* Problem statement *
The records below need to be repeated exactly, with every picture left out.

### Records supplied

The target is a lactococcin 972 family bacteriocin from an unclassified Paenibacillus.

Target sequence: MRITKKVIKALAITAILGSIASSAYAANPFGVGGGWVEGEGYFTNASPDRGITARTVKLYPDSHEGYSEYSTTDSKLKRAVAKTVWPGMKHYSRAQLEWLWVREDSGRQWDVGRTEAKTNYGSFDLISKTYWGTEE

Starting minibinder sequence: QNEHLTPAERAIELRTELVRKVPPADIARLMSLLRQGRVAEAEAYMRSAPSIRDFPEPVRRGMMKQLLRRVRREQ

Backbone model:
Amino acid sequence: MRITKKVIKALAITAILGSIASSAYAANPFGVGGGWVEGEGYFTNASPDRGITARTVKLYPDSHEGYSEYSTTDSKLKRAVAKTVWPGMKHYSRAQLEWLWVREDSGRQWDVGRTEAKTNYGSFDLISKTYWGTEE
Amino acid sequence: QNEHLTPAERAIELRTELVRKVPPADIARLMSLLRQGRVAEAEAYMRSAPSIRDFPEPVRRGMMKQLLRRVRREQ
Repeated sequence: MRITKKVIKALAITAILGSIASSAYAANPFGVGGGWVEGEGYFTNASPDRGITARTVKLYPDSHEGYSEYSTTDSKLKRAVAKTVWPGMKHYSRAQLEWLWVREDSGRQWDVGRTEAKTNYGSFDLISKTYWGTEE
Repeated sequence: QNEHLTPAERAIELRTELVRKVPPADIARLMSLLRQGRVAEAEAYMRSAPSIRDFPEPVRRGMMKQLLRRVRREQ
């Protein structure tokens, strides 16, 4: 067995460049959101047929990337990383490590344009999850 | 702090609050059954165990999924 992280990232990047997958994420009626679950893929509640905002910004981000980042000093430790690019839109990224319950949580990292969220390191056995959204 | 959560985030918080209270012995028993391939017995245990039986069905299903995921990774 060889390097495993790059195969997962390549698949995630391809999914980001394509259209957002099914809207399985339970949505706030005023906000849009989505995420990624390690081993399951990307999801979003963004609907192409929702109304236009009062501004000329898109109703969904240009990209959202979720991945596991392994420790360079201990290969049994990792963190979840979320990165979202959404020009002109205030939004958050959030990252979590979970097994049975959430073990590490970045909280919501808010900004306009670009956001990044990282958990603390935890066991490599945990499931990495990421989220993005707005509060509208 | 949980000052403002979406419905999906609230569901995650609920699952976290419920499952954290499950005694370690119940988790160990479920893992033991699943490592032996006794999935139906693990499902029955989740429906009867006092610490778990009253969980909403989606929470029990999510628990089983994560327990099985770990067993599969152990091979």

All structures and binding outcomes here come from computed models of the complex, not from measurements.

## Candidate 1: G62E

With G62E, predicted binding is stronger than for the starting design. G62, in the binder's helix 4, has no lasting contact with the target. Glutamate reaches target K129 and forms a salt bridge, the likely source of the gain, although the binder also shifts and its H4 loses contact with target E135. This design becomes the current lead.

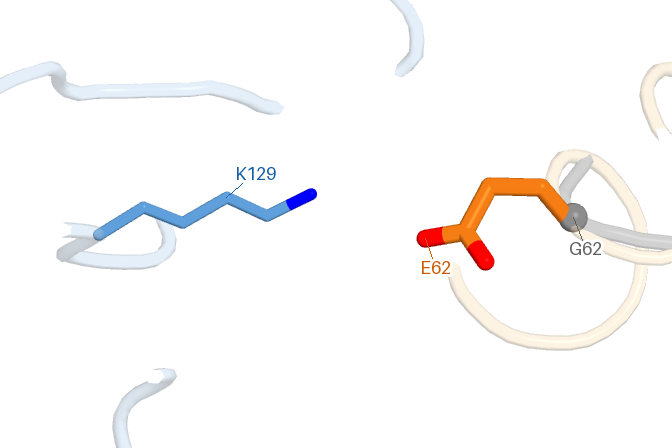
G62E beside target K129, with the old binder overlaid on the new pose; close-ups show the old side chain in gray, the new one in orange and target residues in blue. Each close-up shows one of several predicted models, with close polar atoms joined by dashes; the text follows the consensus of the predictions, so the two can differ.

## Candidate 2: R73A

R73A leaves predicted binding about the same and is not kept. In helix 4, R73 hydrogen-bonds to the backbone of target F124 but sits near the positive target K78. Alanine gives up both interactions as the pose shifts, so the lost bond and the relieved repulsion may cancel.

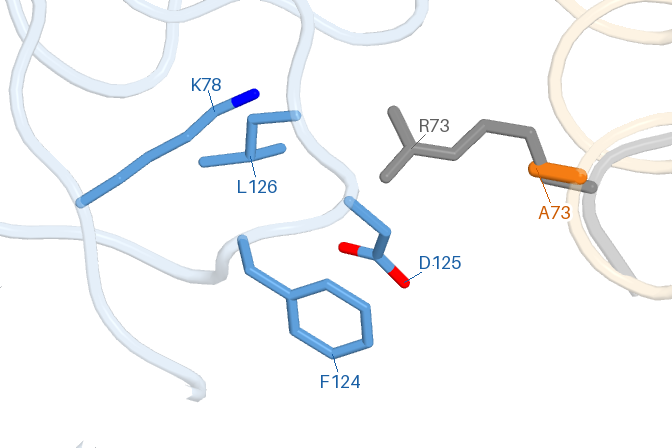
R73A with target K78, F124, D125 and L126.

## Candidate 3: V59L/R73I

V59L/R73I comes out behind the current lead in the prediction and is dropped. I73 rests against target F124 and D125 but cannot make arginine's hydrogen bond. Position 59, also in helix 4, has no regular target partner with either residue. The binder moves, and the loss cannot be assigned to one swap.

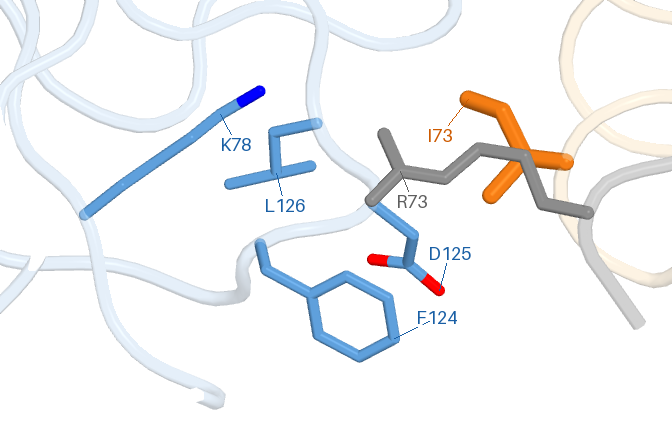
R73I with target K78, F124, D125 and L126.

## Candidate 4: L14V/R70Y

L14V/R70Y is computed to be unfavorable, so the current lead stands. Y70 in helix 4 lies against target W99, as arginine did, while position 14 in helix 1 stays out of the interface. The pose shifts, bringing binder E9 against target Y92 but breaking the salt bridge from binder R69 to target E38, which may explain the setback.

######

* Task solution *
The target is a lactococcin 972 family bacteriocin from an unclassified Paenibacillus.

Target sequence: MRITKKVIKALAITAILGSIASSAYAANPFGVGGGWVEGEGYFTNASPDRGITARTVKLYPDSHEGYSEYSTTDSKLKRAVAKTVWPGMKHYSRAQLEWLWVREDSGRQWDVGRTEAKTNYGSFDLISKTYWGTEE

Starting minibinder sequence: QNEHLTPAERAIELRTELVRKVPPADIARLMSLLRQGRVAEAEAYMRSAPSIRDFPEPVRRGMMKQLLRRVRREQ

Backbone model:
Amino acid sequence: MRITKKVIKALAITAILGSIASSAYAANPFGVGGGWVEGEGYFTNASPDRGITARTVKLYPDSHEGYSEYSTTDSKLKRAVAKTVWPGMKHYSRAQLEWLWVREDSGRQWDVGRTEAKTNYGSFDLISKTYWGTEE
Amino acid sequence: QNEHLTPAERAIELRTELVRKVPPADIARLMSLLRQGRVAEAEAYMRSAPSIRDFPEPVRRGMMKQLLRRVRREQ
Repeated sequence: MRITKKVIKALAITAILGSIASSAYAANPFGVGGGWVEGEGYFTNASPDRGITARTVKLYPDSHEGYSEYSTTDSKLKRAVAKTVWPGMKHYSRAQLEWLWVREDSGRQWDVGRTEAKTNYGSFDLISKTYWGTEE
Repeated sequence: QNEHLTPAERAIELRTELVRKVPPADIARLMSLLRQGRVAEAEAYMRSAPSIRDFPEPVRRGMMKQLLRRVRREQ
């Protein structure tokens, strides 16, 4: 067995460049959101047929990337990383490590344009999850 | 702090609050059954165990999924 992280990232990047997958994420009626679950893929509640905002910004981000980042000093430790690019839109990224319950949580990292969220390191056995959204 | 959560985030918080209270012995028993391939017995245990039986069905299903995921990774 060889390097495993790059195969997962390549698949995630391809999914980001394509259209957002099914809207399985339970949505706030005023906000849009989505995420990624390690081993399951990307999801979003963004609907192409929702109304236009009062501004000329898109109703969904240009990209959202979720991945596991392994420790360079201990290969049994990792963190979840979320990165979202959404020009002109205030939004958050959030990252979590979970097994049975959430073990590490970045909280919501808010900004306009670009956001990044990282958990603390935890066991490599945990499931990495990421989220993005707005509060509208 | 949980000052403002979406419905999906609230569901995650609920699952976290419920499952954290499950005694370690119940988790160990479920893992033991699943490592032996006794999935139906693990499902029955989740429906009867006092610490778990009253969980909403989606929470029990999510628990089983994560327990099985770990067993599969152990091979």

All structures and binding outcomes here come from computed models of the complex, not from measurements.

## Candidate 1: G62E

With G62E, predicted binding is stronger than for the starting design. G62, in the binder's helix 4, has no lasting contact with the target. Glutamate reaches target K129 and forms a salt bridge, the likely source of the gain, although the binder also shifts and its H4 loses contact with target E135. This design becomes the current lead.

G62E beside target K129, with the old binder overlaid on the new pose; close-ups show the old side chain in gray, the new one in orange and target residues in blue. Each close-up shows one of several predicted models, with close polar atoms joined by dashes; the text follows the consensus of the predictions, so the two can differ.

## Candidate 2: R73A

R73A leaves predicted binding about the same and is not kept. In helix 4, R73 hydrogen-bonds to the backbone of target F124 but sits near the positive target K78. Alanine gives up both interactions as the pose shifts, so the lost bond and the relieved repulsion may cancel.

R73A with target K78, F124, D125 and L126.

## Candidate 3: V59L/R73I

V59L/R73I comes out behind the current lead in the prediction and is dropped. I73 rests against target F124 and D125 but cannot make arginine's hydrogen bond. Position 59, also in helix 4, has no regular target partner with either residue. The binder moves, and the loss cannot be assigned to one swap.

R73I with target K78, F124, D125 and L126.

## Candidate 4: L14V/R70Y

L14V/R70Y is computed to be unfavorable, so the current lead stands. Y70 in helix 4 lies against target W99, as arginine did, while position 14 in helix 1 stays out of the interface. The pose shifts, bringing binder E9 against target Y92 but breaking the salt bridge from binder R69 to target E38, which may explain the setback.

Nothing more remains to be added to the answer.